Deli Memories

Mounds of roast beef piled high smothered with gravy and onions, soggy rye bread under this mess, soggy bread that tastes luxurious when combined with the sewage looking mound of meat and brown sauce, small fish like onion slivers poke their heads through trying to breath oxygen before being mixed back into the mix with my fork, heaping mounds of ice cream scoop shaped mashed potatoes, the reflection of which can be seen in the old worn silver bowl containing the welcoming coleslaw bowl situated next to a pile of pickles on one of those long silver trays, lumps of garlic that clung to the pickles as they were scooped out of the barrel on Grand Street are visible if you look hard enough. Across from the mound of meat and sauce is one of those overstuffed pastrami sandwiches that open the floodgates of the memories of youth, stacked high under seeded rye bread, the kind that pop brought home from the bakery, neatly sliced and ready to receive their toasting and eventual spreading of whipped butter, the pastrami is held together by a toothpick with those little colored pieces of clear tape at the top of the tooth pick, the kind that add color to the pink and white sandwich, neatly hugging the side of the sandwich is a quick sliver of half sour pickle with the peppercorns that filled the barrel at Gusses Pickles scattered about the little area of juice that has leaked off the pickle and is slowly creeping toward the center of the plate so it can meat up with the sandwich and make the left corner of the middle of the sandwich soggy.

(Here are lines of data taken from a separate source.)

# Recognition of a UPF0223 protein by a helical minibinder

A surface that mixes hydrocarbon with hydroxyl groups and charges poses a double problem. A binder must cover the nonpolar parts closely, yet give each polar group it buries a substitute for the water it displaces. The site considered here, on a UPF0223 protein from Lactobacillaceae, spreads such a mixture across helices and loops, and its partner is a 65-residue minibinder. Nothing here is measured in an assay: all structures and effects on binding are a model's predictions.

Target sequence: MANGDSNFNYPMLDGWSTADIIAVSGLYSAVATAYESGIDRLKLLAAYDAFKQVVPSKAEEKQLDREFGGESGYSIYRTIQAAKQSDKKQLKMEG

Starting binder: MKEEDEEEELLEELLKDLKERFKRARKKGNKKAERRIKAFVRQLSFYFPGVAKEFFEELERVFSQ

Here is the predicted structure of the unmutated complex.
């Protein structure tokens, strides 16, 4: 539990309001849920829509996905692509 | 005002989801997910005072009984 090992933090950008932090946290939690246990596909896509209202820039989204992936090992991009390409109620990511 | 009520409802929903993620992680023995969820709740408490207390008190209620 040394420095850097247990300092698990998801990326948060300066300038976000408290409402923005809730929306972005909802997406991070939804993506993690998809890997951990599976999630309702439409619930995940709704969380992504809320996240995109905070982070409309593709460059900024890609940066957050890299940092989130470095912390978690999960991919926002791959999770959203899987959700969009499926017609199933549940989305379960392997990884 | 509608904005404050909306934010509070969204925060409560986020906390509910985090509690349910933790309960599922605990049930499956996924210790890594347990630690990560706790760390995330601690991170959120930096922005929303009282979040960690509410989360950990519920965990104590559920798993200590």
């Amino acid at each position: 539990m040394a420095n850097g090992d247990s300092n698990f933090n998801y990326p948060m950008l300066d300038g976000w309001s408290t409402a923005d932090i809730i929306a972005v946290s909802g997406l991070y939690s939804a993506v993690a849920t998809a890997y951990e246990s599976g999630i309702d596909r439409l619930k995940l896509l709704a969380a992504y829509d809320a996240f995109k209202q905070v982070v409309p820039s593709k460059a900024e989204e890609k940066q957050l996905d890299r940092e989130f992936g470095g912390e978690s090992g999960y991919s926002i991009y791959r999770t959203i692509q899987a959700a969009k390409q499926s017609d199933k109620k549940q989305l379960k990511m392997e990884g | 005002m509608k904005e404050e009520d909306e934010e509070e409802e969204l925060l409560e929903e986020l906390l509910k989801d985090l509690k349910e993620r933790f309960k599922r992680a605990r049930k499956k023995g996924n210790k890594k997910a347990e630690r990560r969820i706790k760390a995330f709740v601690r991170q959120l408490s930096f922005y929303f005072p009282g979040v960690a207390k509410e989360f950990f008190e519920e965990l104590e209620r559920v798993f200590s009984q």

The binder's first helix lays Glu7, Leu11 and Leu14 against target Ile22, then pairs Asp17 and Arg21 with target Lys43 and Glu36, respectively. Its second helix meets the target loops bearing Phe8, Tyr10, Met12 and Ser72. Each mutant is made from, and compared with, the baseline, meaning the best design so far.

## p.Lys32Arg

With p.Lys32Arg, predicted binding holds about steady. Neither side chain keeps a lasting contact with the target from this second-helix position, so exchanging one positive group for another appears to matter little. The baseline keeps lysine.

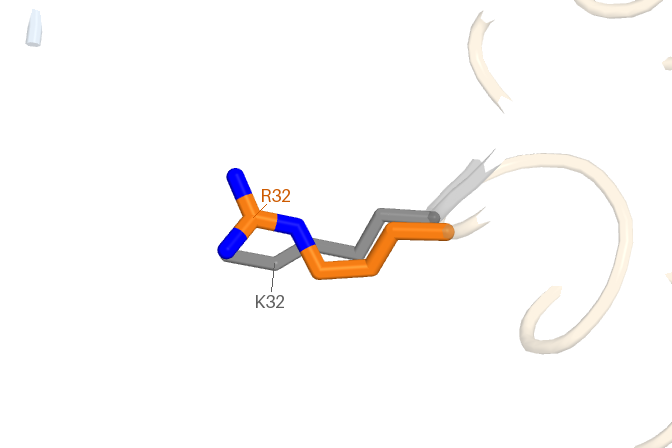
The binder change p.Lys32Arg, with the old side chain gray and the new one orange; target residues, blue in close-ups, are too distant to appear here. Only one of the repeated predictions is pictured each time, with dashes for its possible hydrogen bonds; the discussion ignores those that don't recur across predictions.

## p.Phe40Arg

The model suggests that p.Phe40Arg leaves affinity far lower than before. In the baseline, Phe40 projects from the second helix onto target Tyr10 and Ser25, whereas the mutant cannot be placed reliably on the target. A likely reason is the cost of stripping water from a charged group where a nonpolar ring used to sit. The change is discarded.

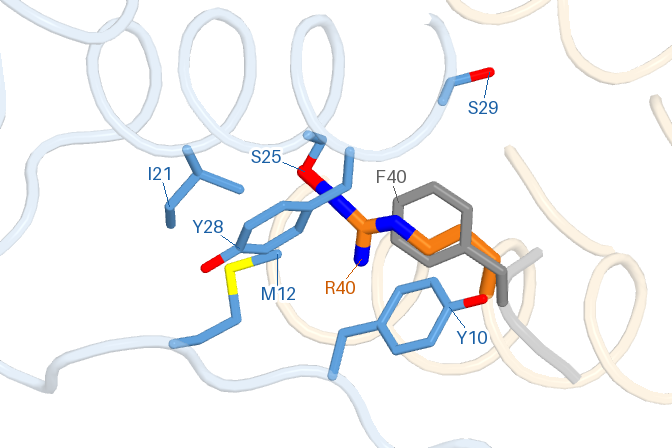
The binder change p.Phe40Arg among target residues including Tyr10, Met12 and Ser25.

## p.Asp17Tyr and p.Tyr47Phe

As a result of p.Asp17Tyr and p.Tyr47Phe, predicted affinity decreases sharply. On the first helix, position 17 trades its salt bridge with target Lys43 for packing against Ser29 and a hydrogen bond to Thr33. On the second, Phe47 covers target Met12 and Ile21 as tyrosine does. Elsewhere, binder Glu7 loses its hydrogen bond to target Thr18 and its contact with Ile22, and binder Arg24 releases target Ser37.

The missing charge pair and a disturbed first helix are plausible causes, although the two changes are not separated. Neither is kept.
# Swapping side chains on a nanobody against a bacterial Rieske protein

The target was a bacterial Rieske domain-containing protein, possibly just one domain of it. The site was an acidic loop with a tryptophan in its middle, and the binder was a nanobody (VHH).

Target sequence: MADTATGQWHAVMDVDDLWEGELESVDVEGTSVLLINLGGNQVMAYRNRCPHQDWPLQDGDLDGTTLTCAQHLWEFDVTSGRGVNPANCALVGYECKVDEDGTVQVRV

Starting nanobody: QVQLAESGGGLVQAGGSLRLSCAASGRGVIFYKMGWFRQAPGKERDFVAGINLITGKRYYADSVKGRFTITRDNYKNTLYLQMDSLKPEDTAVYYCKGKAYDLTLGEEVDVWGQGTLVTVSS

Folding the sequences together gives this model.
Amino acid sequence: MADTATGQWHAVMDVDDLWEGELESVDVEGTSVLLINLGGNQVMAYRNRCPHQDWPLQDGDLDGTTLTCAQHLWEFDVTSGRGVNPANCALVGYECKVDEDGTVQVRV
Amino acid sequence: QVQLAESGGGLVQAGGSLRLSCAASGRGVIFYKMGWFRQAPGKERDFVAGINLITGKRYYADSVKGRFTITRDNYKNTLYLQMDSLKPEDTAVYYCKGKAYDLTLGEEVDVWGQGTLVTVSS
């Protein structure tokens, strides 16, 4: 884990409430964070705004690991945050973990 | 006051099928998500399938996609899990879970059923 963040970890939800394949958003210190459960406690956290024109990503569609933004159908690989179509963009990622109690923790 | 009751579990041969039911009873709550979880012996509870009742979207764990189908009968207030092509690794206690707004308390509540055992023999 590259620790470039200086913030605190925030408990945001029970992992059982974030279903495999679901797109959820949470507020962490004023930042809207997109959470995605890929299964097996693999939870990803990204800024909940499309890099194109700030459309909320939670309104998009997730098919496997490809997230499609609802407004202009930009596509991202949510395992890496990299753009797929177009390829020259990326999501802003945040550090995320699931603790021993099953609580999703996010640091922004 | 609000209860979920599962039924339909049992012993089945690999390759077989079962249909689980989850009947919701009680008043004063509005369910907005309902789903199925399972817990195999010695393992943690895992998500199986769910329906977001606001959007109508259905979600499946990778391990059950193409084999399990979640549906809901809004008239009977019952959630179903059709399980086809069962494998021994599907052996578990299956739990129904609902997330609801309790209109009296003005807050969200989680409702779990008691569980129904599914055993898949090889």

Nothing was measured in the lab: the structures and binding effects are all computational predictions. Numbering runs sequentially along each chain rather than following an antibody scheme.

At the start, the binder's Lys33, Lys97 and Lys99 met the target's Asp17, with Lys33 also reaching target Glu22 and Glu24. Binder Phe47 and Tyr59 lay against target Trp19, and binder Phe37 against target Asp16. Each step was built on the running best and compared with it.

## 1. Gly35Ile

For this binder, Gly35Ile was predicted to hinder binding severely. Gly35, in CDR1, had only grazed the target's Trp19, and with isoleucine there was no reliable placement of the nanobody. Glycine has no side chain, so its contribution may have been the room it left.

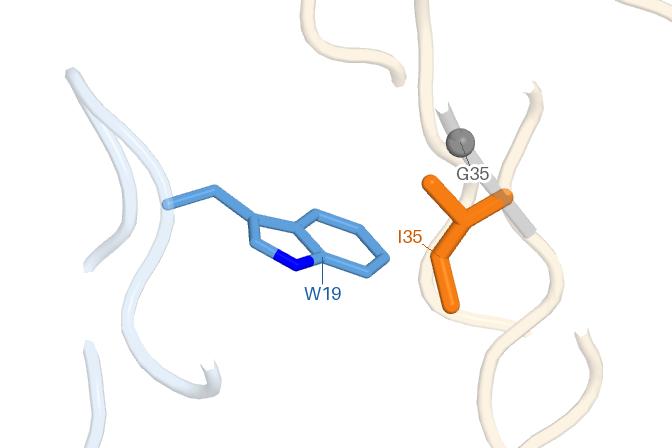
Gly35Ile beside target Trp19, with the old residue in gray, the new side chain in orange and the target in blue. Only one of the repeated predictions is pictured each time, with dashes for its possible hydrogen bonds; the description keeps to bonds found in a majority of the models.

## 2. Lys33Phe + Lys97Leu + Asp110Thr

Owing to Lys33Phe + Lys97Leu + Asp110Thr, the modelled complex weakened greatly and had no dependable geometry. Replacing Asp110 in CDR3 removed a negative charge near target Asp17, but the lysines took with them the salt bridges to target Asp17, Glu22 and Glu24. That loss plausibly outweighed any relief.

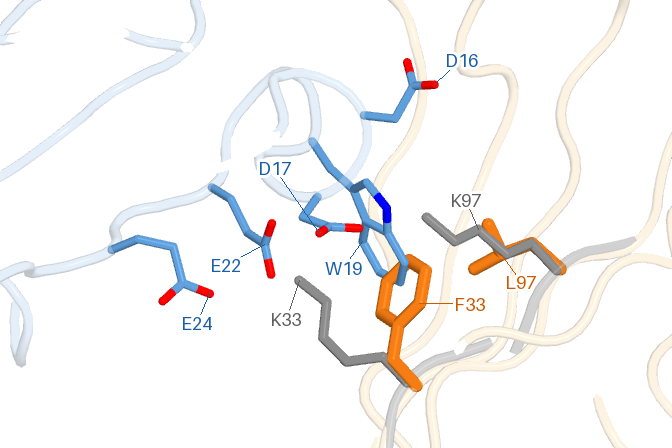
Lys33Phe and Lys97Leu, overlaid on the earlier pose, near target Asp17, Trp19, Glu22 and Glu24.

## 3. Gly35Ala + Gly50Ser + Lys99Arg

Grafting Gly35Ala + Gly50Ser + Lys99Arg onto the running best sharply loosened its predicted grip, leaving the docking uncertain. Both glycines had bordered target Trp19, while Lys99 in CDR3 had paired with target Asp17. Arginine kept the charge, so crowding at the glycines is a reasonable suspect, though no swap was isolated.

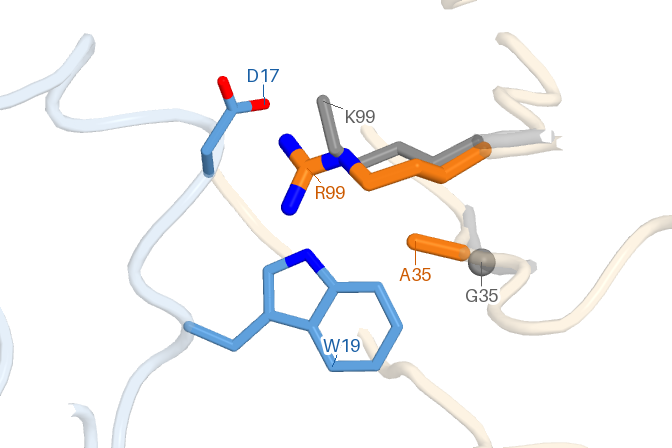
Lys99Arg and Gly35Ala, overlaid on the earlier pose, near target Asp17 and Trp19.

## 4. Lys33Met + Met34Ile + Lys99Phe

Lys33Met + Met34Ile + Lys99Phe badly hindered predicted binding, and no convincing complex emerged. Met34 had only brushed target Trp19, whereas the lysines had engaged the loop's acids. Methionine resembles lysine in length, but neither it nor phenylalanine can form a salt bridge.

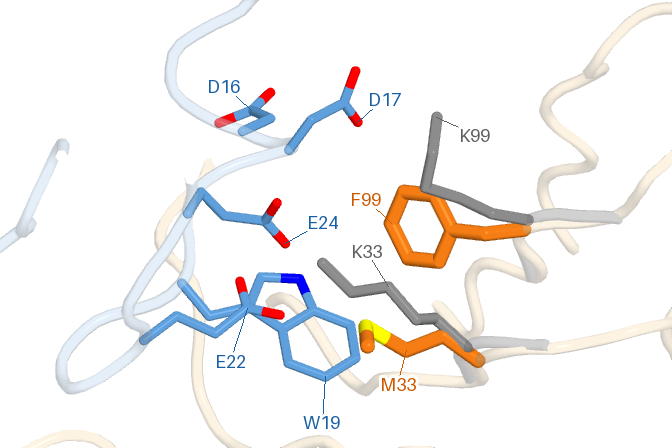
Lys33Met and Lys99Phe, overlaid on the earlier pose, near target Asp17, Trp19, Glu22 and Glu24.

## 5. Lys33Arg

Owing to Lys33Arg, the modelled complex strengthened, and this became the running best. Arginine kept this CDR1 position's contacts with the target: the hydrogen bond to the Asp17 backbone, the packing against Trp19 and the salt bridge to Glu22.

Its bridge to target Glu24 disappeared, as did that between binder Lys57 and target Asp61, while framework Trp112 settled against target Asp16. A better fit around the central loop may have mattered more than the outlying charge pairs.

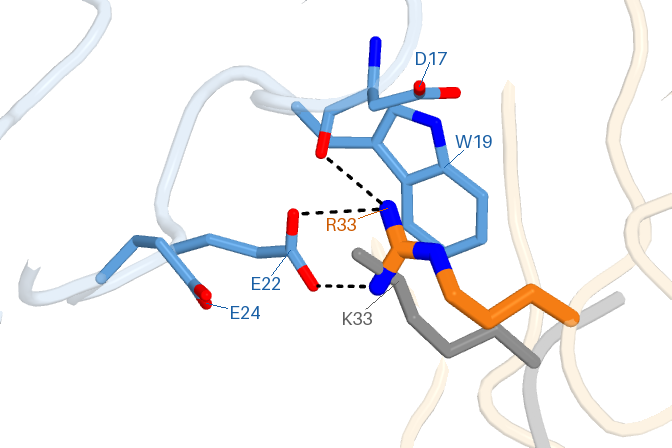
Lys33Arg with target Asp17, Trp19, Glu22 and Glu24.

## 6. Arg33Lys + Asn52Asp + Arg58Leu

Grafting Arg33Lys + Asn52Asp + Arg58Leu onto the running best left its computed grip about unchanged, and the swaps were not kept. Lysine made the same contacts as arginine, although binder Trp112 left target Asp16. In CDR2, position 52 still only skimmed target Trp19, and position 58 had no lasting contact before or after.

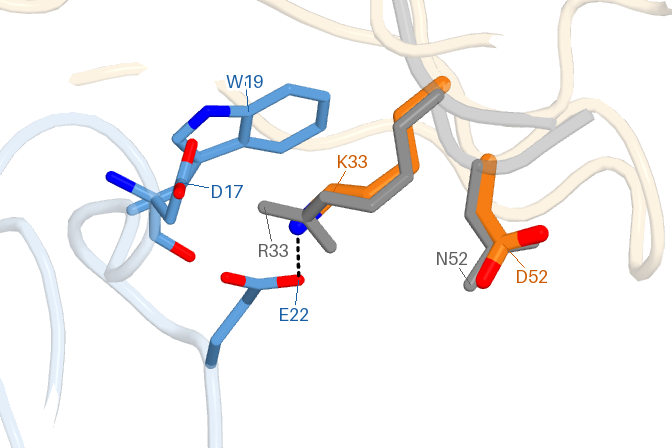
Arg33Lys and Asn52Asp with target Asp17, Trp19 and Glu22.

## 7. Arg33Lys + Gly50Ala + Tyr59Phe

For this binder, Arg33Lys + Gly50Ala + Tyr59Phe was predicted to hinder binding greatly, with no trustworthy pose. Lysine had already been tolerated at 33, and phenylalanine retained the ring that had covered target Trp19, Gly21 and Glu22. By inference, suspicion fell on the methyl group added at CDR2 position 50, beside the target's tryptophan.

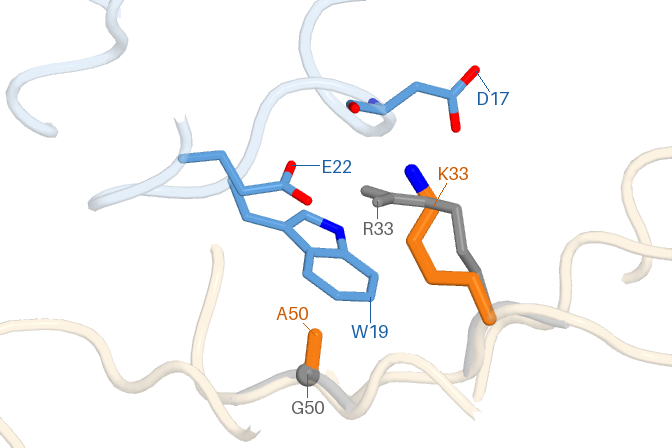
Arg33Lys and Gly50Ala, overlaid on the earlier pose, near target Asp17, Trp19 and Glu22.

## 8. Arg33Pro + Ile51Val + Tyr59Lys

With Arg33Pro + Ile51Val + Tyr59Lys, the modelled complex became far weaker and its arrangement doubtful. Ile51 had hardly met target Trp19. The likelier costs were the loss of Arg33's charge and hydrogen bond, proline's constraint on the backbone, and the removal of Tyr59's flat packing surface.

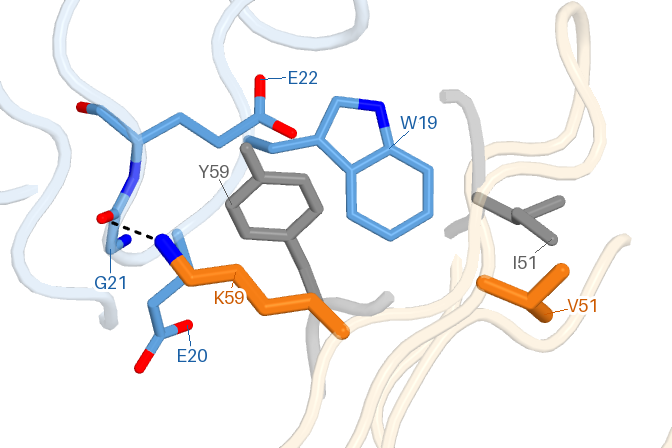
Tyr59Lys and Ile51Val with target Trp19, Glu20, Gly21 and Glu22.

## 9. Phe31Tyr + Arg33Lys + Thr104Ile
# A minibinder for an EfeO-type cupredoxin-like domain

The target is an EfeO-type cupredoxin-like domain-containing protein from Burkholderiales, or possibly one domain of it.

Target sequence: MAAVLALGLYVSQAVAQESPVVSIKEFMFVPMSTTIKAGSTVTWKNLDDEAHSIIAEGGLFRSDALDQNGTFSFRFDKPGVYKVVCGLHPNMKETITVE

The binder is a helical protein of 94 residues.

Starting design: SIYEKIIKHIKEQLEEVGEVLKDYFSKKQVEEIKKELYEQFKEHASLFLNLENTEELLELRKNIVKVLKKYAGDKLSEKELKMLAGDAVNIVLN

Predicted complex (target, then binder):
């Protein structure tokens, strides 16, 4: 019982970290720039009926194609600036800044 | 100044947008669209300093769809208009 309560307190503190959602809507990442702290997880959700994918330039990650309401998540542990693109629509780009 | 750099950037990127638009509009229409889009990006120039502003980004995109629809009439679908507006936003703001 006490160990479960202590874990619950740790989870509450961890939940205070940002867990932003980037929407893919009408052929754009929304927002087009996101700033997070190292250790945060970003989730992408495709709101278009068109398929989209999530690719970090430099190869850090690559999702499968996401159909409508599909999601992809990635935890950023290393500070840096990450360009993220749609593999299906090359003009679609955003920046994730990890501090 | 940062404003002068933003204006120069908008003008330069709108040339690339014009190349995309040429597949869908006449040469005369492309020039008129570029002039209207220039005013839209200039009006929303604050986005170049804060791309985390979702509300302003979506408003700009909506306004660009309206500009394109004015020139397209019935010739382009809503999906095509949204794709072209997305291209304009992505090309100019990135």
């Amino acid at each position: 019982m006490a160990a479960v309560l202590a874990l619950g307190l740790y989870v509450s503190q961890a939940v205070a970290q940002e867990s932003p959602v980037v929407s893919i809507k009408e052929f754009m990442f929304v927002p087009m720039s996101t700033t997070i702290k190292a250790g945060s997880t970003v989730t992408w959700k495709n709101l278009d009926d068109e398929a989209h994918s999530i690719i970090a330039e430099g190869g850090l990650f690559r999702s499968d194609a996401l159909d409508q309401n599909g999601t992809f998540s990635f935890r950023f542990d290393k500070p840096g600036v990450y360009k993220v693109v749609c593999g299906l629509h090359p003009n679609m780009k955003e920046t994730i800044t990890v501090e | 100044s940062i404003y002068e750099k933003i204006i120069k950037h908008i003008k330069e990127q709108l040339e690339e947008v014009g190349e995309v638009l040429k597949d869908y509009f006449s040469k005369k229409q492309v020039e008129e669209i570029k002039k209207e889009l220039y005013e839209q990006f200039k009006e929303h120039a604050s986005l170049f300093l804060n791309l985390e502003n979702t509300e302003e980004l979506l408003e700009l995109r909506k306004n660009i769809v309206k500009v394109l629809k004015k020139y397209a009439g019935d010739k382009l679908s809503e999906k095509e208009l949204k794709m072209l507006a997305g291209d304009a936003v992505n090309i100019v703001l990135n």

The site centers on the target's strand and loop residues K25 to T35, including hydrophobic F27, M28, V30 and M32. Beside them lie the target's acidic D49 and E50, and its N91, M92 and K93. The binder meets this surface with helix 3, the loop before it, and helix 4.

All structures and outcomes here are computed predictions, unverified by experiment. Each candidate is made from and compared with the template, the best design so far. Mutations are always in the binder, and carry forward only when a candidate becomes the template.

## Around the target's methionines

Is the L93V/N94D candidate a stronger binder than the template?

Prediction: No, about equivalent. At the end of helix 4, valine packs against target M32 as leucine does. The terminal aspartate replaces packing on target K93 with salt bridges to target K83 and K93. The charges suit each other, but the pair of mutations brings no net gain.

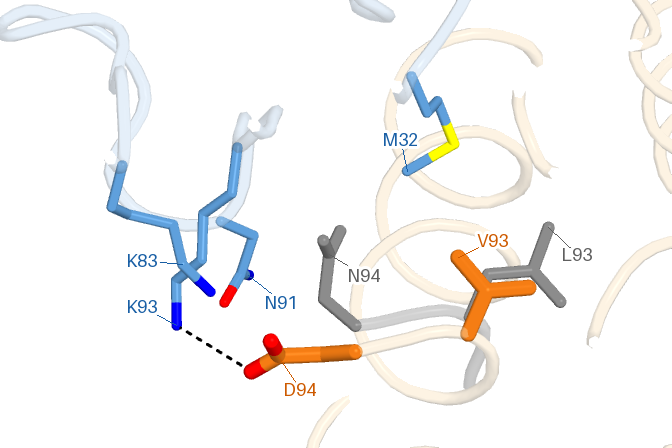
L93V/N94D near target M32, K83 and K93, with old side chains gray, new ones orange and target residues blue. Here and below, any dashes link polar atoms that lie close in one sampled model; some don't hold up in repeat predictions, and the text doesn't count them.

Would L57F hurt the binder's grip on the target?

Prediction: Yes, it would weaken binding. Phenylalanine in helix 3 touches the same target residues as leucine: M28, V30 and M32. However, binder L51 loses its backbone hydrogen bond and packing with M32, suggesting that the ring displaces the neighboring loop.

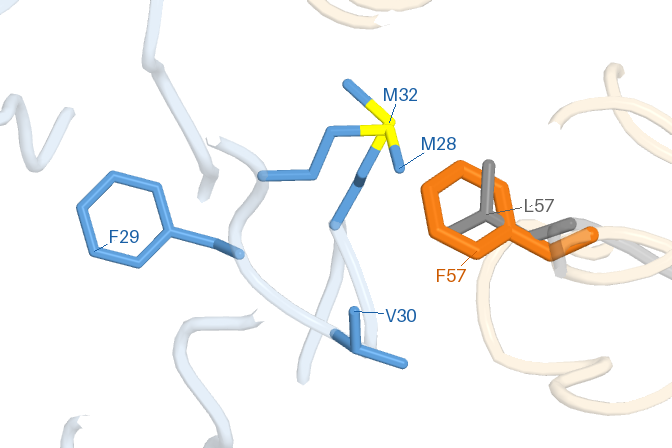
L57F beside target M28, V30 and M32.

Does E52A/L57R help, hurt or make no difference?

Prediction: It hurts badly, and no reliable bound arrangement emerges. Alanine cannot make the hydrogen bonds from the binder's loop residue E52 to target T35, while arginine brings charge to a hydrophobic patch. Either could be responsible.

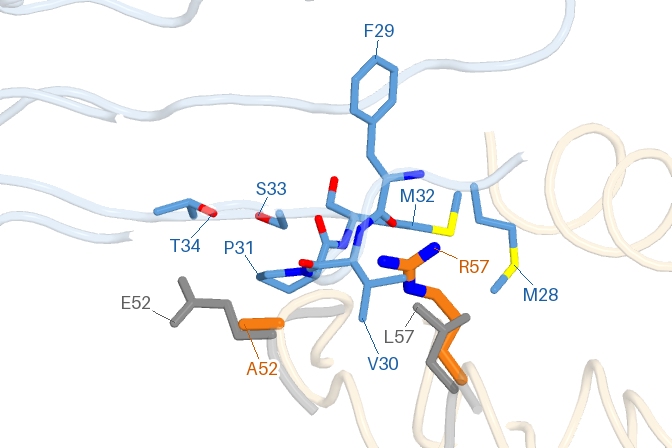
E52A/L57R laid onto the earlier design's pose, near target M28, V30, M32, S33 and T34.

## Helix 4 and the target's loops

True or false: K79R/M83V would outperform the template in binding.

Edna’s, Fischer Brothers, 2nd Avenue Deli, huge jars of pickled tomatoes that when you bite into them juice flies into your eyes and onto your shirt, hanging salamis drying slowly on the window, the nice old man who slices your meat and puts it into the white wax paper and then ties it with string, lines of knishes kasha, potato, spinach, cherry, blueberry, more pickles, barrels of them beaconing one to stick their hands inside the vinegary concoction to try and find the largest treasure inside, salads in their tin foil pans with little price tacks stuck in with tooth picks, like a flag on top of a mountain, piles of egg salad, coleslaw, kasha varnikas, sliced cucumber salad, Swedish meatballs, all have bright spices or chives neatly sliced to garnish them, little flowers made out of radishes, containers of all shapes and sizes scattered around, covers too, the man cannot find the right cover for your ¼ pound of coleslaw, I just had them I swear it, he mumbles as you plaster you head against the large brightly lit flickering lighted display case, fog forms from your excited breathing as you think of your over stuffed pastrami sandwich smothered in Russian dressing with a half sour pickle, the little black pieces of spicy ends of the meat that scatter around your plate with every bite, or maybe a hot open faced sandwich, stuffed cabbage, carrot stew, free coleslaw that is given out at every deli, the excitement when the small cubed pieces of rye bread in a small brown basket come- signaling your ever present sandwich that is being carved at the slicer, lean or fat, hot or cold, pickle or no pickle, knish, brown deli mustard, honey mustard, Dijon, Russian dressing, fried onions, diagonally cut seedless rye, with the cute tooth picks, after dinner mints in a small silver tray as the old guy behind the counter pushes buttons on an ancient cash register. Chewing on toothpicks because my father does it, satiated from the deli experience.